The Canada lynx is apparently doing so well in the United States that the government is taking steps to remove special protections that were put in place nearly two decades ago when the cat was deemed to be at risk of extinction. This should be a good news story for once but unfortunately, many experts think that this delisting has more to do with politics than conservation.
Found in just a handful of the southern 48 states, the range of the snow-loving Canada lynx is far more restricted than its smaller cousin, the bobcat. The felines were first listed by the US Fish and Wildlife Service (USFWS) as threatened back in 2000 when logging and development was destroying their habitat and hunting was decreasing their numbers.
As a result, the animals were listed as protected under the Endangered Species Act, a move that disrupted many logging and road building plans on federal lands, but one that – according to the USFWS this week – has worked. In the past 17 years, the agency says that numbers have “remained resilient” and in some cases even increased.
“Not only are lynx found in more places, but signs of lynx are found more frequently during our surveys,” explained Chandler Woodcock, the commissioner at the Maine Department of Inland Fisheries and Wildlife. “The research conducted by our biologists in conjunction with the USFWS showed modern forest management practices are compatible with lynx conservation.”
While this might be the official line from the government organization, there are plenty of environmentalists and conservationists lining up to say otherwise.
“This is a political decision – pure and simple,” Matthew Bishop, an attorney with the Western Environmental Law Center, told The Washington Post. “This administration is throwing science out the window. The best science tells us that lynx are worse off than they were when originally listed in 2000.”

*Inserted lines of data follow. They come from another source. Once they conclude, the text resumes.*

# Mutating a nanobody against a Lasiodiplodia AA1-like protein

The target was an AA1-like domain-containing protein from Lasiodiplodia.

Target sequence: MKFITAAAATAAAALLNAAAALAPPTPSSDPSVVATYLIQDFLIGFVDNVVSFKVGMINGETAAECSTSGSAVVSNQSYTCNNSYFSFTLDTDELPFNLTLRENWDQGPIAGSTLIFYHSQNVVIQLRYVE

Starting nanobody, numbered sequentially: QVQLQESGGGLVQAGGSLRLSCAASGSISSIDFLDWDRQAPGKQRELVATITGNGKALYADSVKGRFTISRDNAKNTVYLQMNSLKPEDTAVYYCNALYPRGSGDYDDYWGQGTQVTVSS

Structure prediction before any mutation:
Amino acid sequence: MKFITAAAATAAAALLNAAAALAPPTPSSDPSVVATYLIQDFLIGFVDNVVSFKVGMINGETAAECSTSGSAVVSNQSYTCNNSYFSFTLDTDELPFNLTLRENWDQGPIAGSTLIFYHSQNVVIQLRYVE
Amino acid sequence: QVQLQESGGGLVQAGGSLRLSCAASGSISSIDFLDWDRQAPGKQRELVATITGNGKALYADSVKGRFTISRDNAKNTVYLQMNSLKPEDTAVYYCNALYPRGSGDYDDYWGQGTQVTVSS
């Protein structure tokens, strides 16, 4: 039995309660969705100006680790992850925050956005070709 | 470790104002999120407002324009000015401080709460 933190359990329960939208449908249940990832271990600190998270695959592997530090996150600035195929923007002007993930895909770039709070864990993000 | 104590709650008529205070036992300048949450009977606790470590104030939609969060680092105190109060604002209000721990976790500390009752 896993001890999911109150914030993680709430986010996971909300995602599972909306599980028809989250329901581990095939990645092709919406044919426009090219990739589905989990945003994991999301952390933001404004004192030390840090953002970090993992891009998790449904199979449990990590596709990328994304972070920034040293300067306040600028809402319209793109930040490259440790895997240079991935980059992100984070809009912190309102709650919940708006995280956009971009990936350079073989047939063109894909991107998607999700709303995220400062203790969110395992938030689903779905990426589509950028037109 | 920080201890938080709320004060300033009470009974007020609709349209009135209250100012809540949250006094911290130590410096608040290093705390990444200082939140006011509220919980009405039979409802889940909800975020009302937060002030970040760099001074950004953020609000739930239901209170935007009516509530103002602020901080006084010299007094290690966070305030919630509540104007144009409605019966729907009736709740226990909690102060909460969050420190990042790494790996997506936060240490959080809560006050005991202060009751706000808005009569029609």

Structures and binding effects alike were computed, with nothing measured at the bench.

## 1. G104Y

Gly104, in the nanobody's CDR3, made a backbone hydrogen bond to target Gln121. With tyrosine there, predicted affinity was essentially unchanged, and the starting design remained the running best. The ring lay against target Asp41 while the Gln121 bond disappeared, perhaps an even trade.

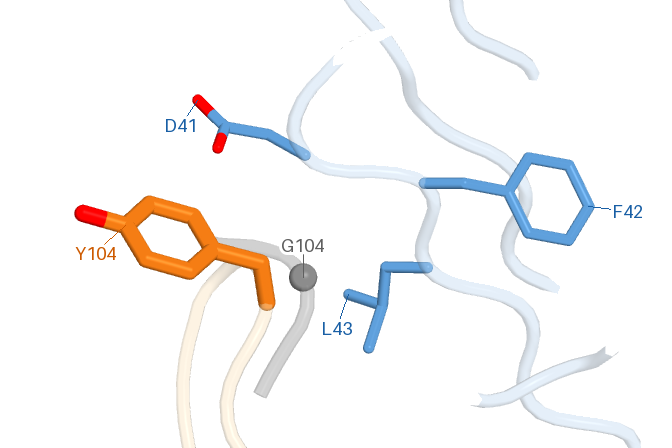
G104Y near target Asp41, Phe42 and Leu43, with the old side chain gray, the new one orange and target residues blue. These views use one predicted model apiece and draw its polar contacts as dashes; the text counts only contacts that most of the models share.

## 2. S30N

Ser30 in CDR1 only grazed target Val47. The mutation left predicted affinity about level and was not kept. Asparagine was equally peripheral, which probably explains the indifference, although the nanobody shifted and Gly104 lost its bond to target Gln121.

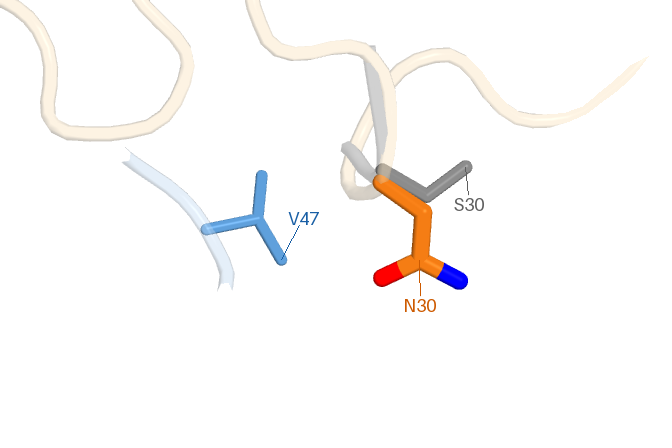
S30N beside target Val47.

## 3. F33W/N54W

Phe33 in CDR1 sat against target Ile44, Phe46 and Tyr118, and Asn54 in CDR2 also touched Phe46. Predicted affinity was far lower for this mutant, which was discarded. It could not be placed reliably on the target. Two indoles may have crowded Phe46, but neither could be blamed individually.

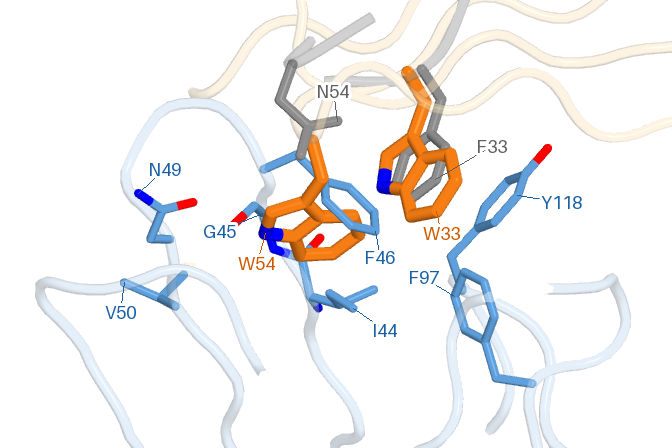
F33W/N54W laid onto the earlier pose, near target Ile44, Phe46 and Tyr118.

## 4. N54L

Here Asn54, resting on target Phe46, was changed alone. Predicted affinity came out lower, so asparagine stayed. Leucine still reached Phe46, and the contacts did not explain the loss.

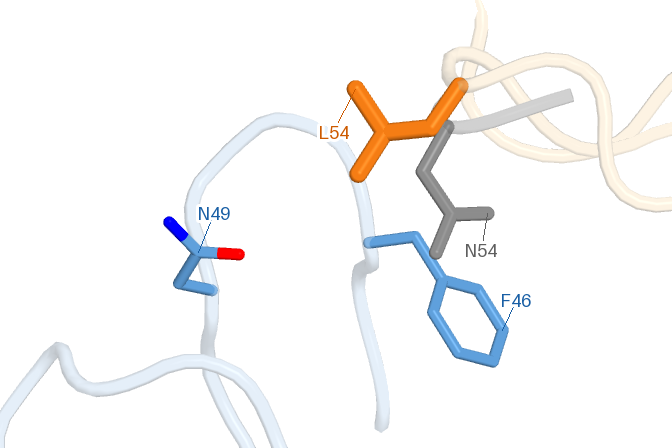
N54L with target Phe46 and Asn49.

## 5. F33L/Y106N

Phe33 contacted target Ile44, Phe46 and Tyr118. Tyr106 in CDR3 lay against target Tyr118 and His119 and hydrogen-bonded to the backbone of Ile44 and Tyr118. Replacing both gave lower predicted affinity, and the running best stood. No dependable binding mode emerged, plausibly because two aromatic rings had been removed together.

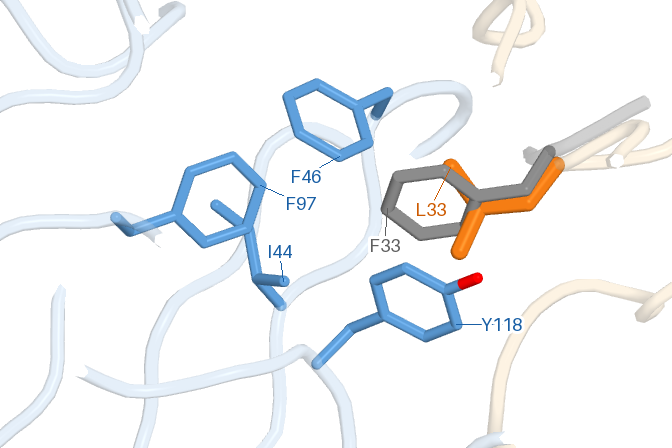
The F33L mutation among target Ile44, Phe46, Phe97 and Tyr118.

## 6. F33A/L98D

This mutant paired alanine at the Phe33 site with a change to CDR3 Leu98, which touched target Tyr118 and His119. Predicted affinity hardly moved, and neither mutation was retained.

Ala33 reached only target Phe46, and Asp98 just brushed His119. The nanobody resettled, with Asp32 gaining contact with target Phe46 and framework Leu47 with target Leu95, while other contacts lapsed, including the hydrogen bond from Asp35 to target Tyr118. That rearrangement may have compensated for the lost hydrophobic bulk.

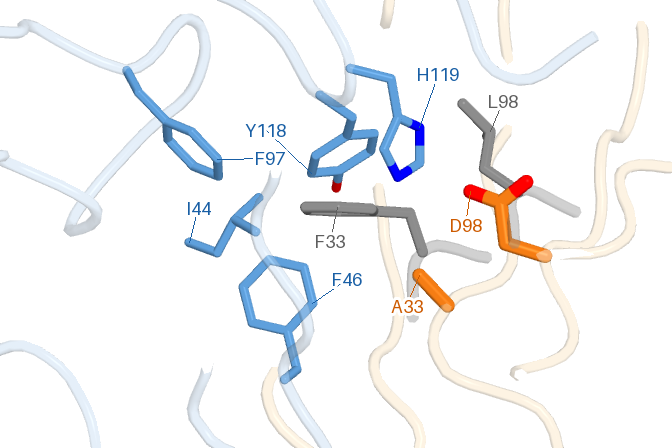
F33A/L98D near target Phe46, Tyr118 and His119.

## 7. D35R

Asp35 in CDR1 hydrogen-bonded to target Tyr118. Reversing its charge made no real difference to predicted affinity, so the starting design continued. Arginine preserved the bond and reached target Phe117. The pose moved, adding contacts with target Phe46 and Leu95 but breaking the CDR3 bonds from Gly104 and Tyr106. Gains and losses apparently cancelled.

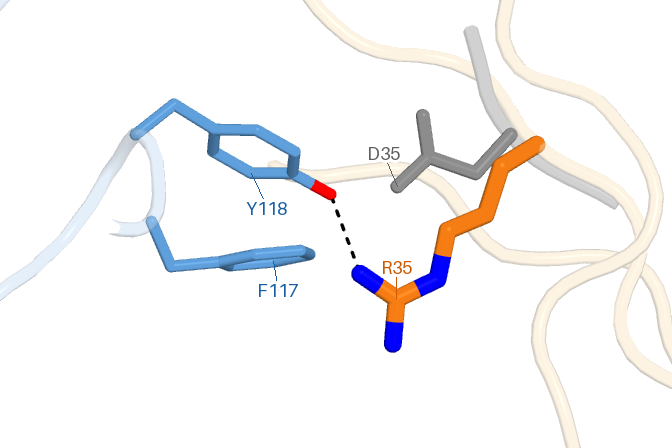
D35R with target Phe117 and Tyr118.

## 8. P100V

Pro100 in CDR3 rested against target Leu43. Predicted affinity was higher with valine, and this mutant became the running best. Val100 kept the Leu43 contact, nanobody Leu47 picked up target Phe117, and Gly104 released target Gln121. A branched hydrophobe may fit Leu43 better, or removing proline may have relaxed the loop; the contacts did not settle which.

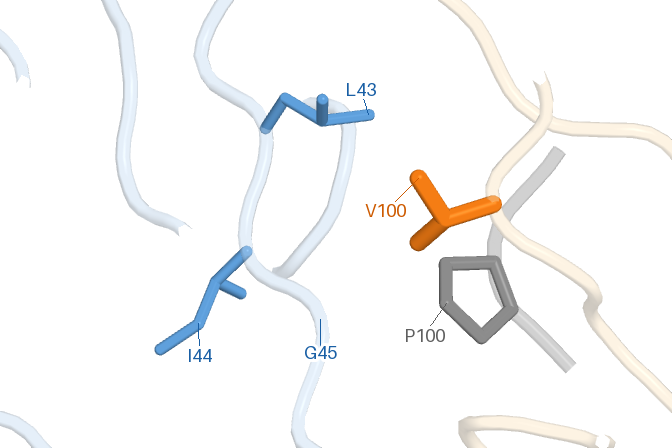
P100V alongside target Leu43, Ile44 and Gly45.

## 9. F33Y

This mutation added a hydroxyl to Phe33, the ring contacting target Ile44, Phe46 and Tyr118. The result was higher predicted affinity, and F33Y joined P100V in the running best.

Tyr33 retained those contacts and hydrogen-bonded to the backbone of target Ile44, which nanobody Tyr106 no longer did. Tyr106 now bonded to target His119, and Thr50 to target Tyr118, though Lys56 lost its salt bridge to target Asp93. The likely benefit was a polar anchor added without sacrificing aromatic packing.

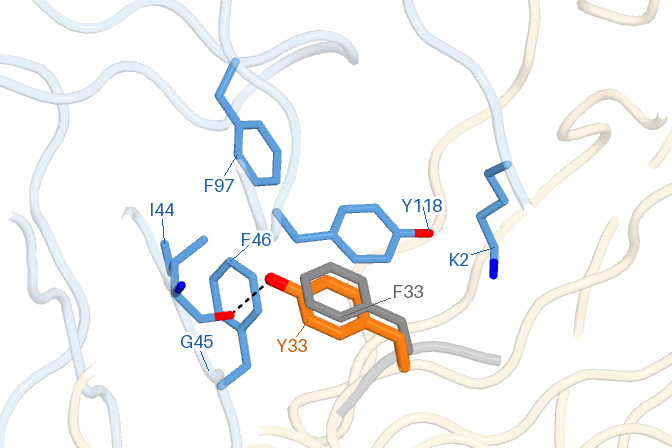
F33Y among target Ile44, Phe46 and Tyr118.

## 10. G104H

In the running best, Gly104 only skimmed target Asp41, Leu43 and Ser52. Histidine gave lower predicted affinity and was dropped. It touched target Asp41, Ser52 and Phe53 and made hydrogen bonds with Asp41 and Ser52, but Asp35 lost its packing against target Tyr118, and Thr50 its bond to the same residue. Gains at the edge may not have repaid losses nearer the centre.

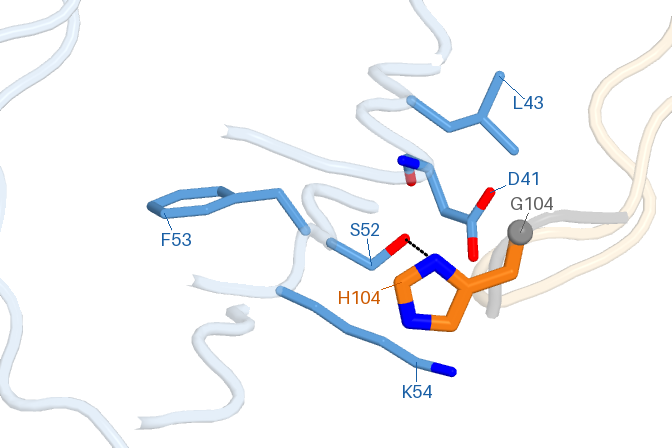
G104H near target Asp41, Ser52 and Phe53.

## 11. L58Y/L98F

One of the main criticisms of the decision to remove the special protection – which is the first step to taking the lynx off the Endangered Species Act list altogether – is that evidence suggests as climate change kicks in, the snow-adapted cats are going to suffer from both reduced habitat and reduced prey that make up their main food source. The government is being accused of shortening the timescale over which they are assessing the threats to the lynx, from 2100 to 2050.
Conservationists are worried that this move will lead to the extinction of the lynx in the lower 48 states, something which currently can still be avoided.